La généralisation d’allocations monétaires à date fixe a été essentielle pour lisser la consommation des populations pauvres et vulnérables, favoriser le développement du capital humain et renforcer la résilience aux chocs des familles. Les résultats suivants ont ainsi été obtenus :
- Extension de la couverture des composantes essentielles du VUP (volets classique et élargi de travaux publics, aide directe) à 491 234 ménages (presque le double de la base de référence), les femmes représentant plus de la moitié des bénéficiaires.
- Amélioration de la ponctualité des versements du VUP pour 100 % des bénéficiaires de l'aide directe et, respectivement, 71 et 97 % des participants aux volets classique et élargi de travaux publics.

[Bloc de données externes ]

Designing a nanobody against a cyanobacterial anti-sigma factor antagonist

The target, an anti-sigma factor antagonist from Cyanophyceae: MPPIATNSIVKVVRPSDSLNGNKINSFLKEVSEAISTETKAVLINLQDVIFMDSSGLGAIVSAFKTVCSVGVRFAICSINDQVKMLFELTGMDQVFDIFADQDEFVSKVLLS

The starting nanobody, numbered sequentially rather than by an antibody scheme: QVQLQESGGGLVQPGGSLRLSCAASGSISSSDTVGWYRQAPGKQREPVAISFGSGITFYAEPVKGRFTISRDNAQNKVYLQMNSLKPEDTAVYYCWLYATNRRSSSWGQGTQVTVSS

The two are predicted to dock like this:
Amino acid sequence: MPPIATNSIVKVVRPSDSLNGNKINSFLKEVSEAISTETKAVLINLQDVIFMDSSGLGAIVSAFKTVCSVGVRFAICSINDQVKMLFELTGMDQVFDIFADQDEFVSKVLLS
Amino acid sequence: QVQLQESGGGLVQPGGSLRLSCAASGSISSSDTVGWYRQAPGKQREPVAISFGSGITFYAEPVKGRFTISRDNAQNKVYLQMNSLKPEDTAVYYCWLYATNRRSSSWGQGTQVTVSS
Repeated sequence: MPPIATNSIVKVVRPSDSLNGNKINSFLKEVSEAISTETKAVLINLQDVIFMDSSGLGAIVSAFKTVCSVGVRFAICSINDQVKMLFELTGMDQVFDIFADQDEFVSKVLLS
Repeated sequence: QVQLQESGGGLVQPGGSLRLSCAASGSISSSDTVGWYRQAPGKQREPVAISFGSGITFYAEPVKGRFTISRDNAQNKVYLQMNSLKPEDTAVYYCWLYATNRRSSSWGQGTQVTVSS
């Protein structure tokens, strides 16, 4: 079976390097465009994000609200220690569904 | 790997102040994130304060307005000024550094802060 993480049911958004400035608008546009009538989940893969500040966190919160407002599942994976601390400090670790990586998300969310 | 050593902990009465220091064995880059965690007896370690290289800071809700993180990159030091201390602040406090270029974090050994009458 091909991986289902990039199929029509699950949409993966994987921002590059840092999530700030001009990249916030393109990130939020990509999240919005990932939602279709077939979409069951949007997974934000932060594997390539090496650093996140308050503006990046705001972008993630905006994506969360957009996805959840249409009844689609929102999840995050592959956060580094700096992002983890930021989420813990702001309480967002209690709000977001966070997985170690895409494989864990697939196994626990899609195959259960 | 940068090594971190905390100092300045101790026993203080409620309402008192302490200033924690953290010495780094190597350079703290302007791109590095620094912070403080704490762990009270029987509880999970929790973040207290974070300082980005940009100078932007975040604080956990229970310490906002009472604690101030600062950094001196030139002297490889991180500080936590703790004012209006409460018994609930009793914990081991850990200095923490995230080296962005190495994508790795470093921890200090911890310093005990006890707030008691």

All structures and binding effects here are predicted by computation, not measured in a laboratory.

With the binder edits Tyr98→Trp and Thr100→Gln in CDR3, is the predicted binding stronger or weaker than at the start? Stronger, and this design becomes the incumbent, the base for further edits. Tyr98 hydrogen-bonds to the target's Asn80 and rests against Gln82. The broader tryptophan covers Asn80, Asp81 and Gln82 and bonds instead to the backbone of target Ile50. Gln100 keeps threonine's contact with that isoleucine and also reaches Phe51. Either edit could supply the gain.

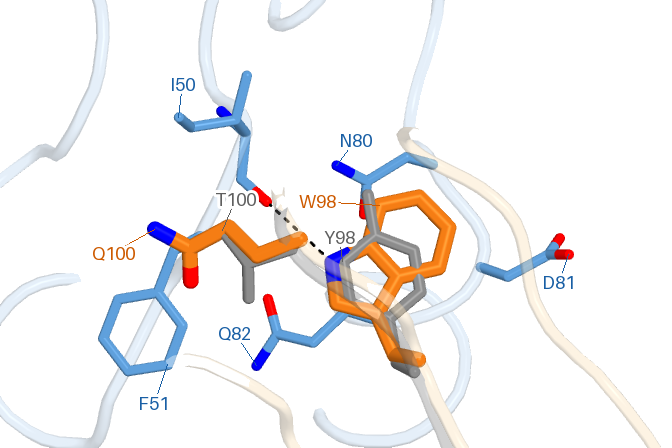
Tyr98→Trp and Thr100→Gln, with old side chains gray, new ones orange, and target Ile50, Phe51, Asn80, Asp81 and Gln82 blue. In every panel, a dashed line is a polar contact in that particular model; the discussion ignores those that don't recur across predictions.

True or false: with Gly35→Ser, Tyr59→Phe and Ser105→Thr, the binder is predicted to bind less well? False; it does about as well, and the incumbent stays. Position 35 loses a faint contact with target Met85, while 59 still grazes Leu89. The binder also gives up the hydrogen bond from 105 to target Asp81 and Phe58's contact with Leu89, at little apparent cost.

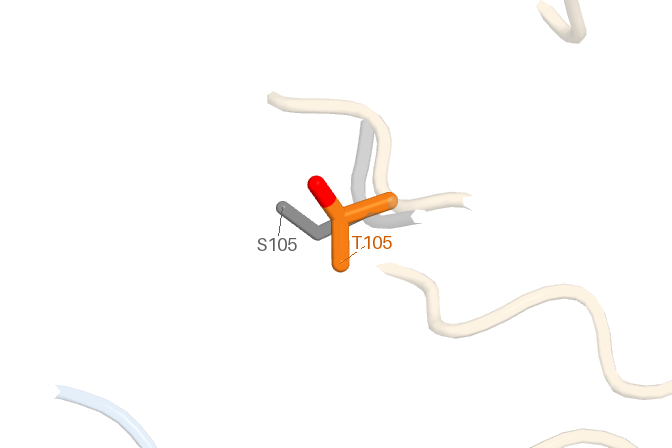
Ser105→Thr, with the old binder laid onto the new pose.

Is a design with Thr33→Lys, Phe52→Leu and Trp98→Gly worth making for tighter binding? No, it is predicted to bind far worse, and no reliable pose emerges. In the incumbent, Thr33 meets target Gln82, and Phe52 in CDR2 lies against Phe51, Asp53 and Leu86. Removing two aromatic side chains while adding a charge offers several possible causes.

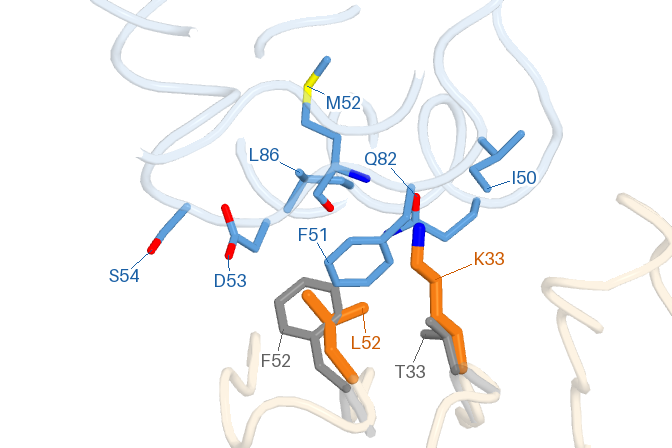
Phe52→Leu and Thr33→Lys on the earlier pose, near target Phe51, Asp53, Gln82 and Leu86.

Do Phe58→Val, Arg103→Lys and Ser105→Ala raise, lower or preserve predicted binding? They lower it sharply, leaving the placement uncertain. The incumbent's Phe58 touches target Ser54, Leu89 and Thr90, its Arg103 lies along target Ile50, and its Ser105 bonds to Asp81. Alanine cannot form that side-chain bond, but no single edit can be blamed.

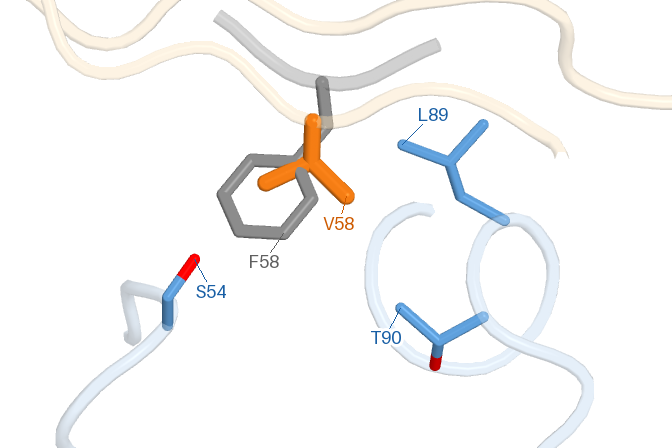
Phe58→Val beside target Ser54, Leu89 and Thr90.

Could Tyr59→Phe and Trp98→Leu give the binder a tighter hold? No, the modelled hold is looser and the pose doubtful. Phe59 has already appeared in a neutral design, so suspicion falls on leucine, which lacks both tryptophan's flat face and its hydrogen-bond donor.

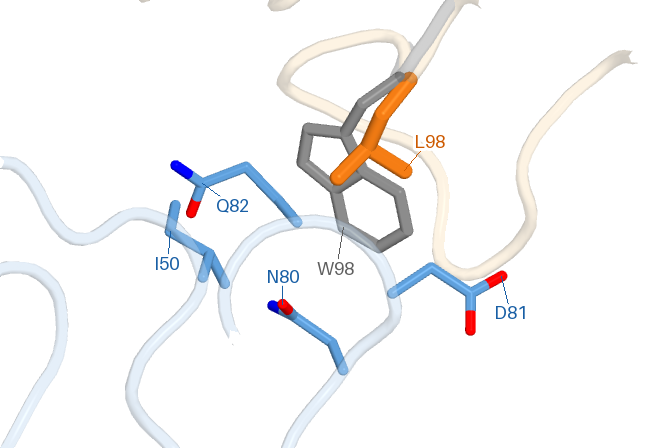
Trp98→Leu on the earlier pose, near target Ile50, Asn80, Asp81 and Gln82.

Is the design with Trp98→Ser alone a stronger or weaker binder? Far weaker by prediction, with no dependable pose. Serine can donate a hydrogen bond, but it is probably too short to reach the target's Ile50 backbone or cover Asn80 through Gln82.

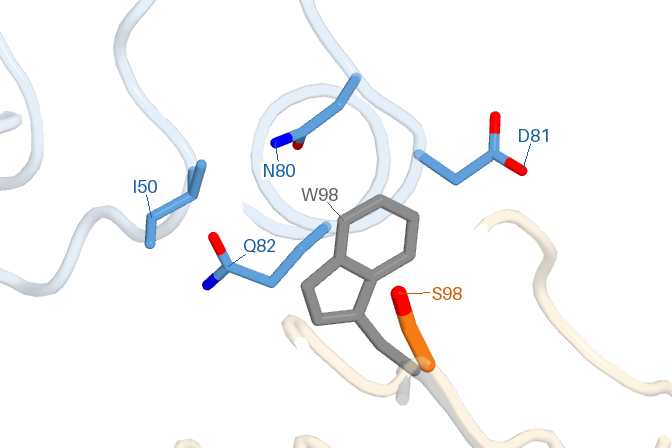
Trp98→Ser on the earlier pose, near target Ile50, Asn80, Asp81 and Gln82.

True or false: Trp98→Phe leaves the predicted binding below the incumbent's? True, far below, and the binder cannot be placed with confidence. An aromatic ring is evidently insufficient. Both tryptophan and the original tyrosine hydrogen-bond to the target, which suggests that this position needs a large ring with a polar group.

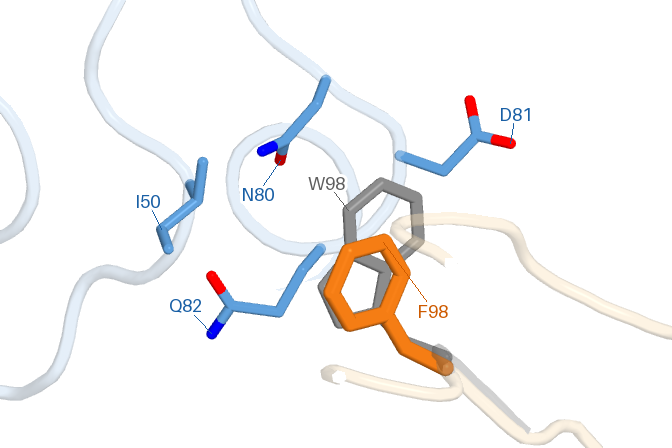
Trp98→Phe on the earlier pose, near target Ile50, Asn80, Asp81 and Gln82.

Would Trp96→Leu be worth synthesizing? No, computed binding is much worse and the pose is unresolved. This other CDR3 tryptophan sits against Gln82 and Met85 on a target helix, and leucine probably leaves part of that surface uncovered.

- Création et extension d’interventions intégrant les enjeux de la nutrition, du genre et de la petite enfance au titre du volet élargi de travaux publics, qui vise à aider les familles ne disposant que peu de temps pour travailler, principalement les femmes, en leur fournissant un soutien au revenu prévisible tout au long de l'année. À ce jour, 92 144 personnes en ont bénéficié, soit plus que l'objectif final de 82 572.

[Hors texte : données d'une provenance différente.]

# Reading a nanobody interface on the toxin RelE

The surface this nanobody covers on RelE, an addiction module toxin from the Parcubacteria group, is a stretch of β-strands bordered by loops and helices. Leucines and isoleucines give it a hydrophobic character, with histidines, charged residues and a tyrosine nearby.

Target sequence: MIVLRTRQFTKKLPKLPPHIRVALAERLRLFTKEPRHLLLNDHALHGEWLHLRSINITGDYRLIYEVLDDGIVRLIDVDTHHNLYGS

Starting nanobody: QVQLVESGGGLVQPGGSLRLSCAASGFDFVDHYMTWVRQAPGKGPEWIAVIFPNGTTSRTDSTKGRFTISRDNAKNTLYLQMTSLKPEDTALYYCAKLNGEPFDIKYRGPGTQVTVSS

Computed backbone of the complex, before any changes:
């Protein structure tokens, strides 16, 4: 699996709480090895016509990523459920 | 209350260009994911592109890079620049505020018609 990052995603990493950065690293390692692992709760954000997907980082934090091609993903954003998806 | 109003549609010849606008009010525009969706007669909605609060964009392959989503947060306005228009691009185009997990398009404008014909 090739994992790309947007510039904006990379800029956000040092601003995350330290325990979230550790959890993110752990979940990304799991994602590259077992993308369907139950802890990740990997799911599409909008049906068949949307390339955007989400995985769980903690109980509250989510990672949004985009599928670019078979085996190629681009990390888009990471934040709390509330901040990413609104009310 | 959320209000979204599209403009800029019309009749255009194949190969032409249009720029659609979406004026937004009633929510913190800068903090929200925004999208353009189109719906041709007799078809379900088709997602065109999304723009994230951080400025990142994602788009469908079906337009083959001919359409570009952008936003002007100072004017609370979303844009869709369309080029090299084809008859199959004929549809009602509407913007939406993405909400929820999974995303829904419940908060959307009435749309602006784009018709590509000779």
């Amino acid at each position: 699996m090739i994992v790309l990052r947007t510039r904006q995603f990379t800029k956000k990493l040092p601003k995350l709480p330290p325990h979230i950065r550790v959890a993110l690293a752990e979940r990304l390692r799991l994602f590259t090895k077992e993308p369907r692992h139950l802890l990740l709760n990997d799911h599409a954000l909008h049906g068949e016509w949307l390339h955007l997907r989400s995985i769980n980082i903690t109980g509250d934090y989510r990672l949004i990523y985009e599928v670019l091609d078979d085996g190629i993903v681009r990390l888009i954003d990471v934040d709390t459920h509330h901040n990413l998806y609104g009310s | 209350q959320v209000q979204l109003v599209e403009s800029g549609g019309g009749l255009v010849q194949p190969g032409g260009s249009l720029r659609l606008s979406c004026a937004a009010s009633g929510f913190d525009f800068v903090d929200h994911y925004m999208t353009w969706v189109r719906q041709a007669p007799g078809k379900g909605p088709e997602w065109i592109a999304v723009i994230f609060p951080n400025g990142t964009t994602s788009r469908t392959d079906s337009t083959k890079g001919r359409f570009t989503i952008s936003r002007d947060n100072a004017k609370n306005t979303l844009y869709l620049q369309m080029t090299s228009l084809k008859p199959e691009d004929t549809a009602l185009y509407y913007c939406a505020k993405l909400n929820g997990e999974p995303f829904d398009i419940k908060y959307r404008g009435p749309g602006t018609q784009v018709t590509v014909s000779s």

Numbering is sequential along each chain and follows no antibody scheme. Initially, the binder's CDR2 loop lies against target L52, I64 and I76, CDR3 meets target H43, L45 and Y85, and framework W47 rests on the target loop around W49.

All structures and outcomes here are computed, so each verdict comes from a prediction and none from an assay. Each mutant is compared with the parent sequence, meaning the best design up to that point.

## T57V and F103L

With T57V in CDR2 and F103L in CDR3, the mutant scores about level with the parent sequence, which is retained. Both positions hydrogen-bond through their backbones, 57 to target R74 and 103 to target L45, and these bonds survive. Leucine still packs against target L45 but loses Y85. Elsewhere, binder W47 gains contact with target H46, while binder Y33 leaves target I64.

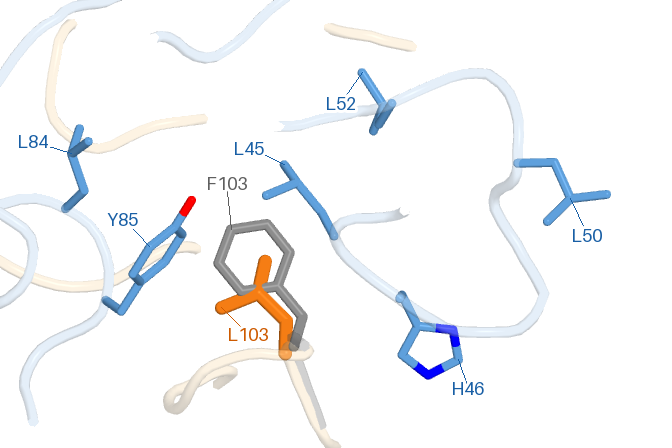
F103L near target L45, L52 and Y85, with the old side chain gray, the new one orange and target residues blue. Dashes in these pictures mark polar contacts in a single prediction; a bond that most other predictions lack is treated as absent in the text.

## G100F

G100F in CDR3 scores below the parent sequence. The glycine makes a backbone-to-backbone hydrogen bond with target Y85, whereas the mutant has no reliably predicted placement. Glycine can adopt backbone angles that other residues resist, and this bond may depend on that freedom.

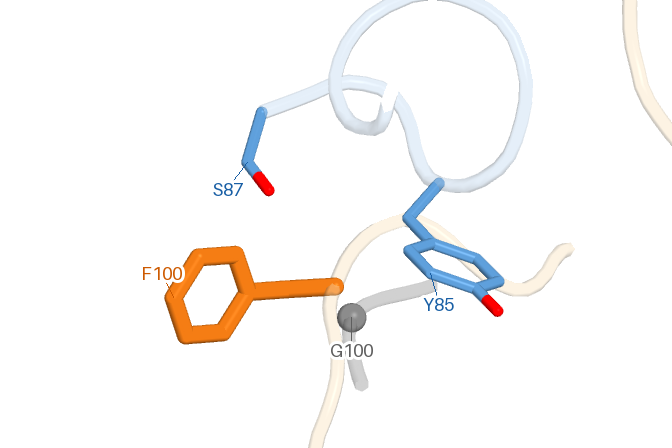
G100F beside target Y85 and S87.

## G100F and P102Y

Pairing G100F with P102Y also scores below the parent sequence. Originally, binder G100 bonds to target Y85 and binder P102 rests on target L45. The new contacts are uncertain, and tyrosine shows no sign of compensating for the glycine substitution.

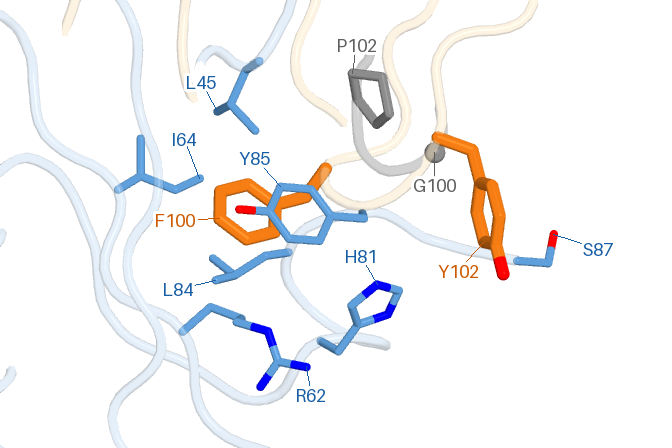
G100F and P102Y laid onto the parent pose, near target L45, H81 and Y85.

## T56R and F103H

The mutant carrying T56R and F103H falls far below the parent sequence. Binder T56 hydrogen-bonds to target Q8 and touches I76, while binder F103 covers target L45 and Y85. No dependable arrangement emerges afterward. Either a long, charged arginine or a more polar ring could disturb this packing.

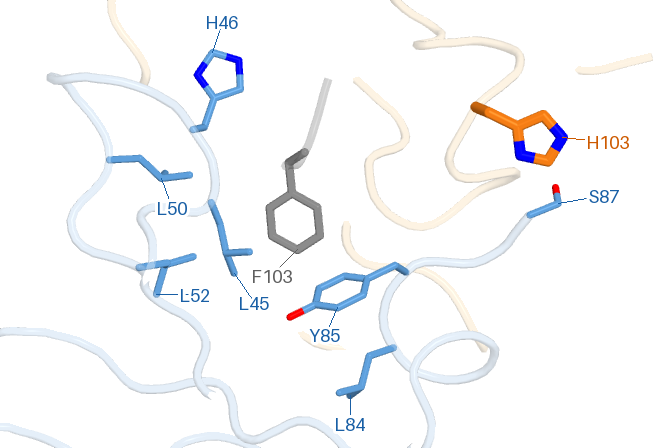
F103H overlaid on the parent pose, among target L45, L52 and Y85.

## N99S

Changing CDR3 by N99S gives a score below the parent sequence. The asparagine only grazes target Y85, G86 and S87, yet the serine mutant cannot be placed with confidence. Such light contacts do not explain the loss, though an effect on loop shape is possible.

- Renforcement du système d’enregistrement des faits d’état civil pour faciliter la déclaration et la certification des naissances et des décès sur place (établissements de santé et entités administratives les plus proches des habitants), et formation aux évolutions du droit de la famille de certains agents des centres de santé et des responsables des entités administratives afin qu'ils puissent remplir les fonctions d'officier de l'état civil. En septembre 2021, 94 % des naissances dans les établissements de santé et au niveau des collectivités locales étaient enregistrées dans les 30 jours suivant la naissance d'un enfant vivant.
- Déploiement d'un système innovant de numérisation du paiement des prestations sociales, précédé des mises à niveau nécessaires du système d'information de la protection sociale.
- Différentes adaptations destinées à soutenir la réponse à la pandémie : élargissement des critères d'éligibilité à l'aide directe à la nutrition, ce qui a permis de passer de 30 000 bénéficiaires en mars 2020 à plus de 200 000 fin 2021, et dispense temporaire des obligations de travail pour les participants aux programmes de travaux publics afin de respecter les mesures de confinement liées à la COVID-19, bénéficiant à plus de 211 031 personnes.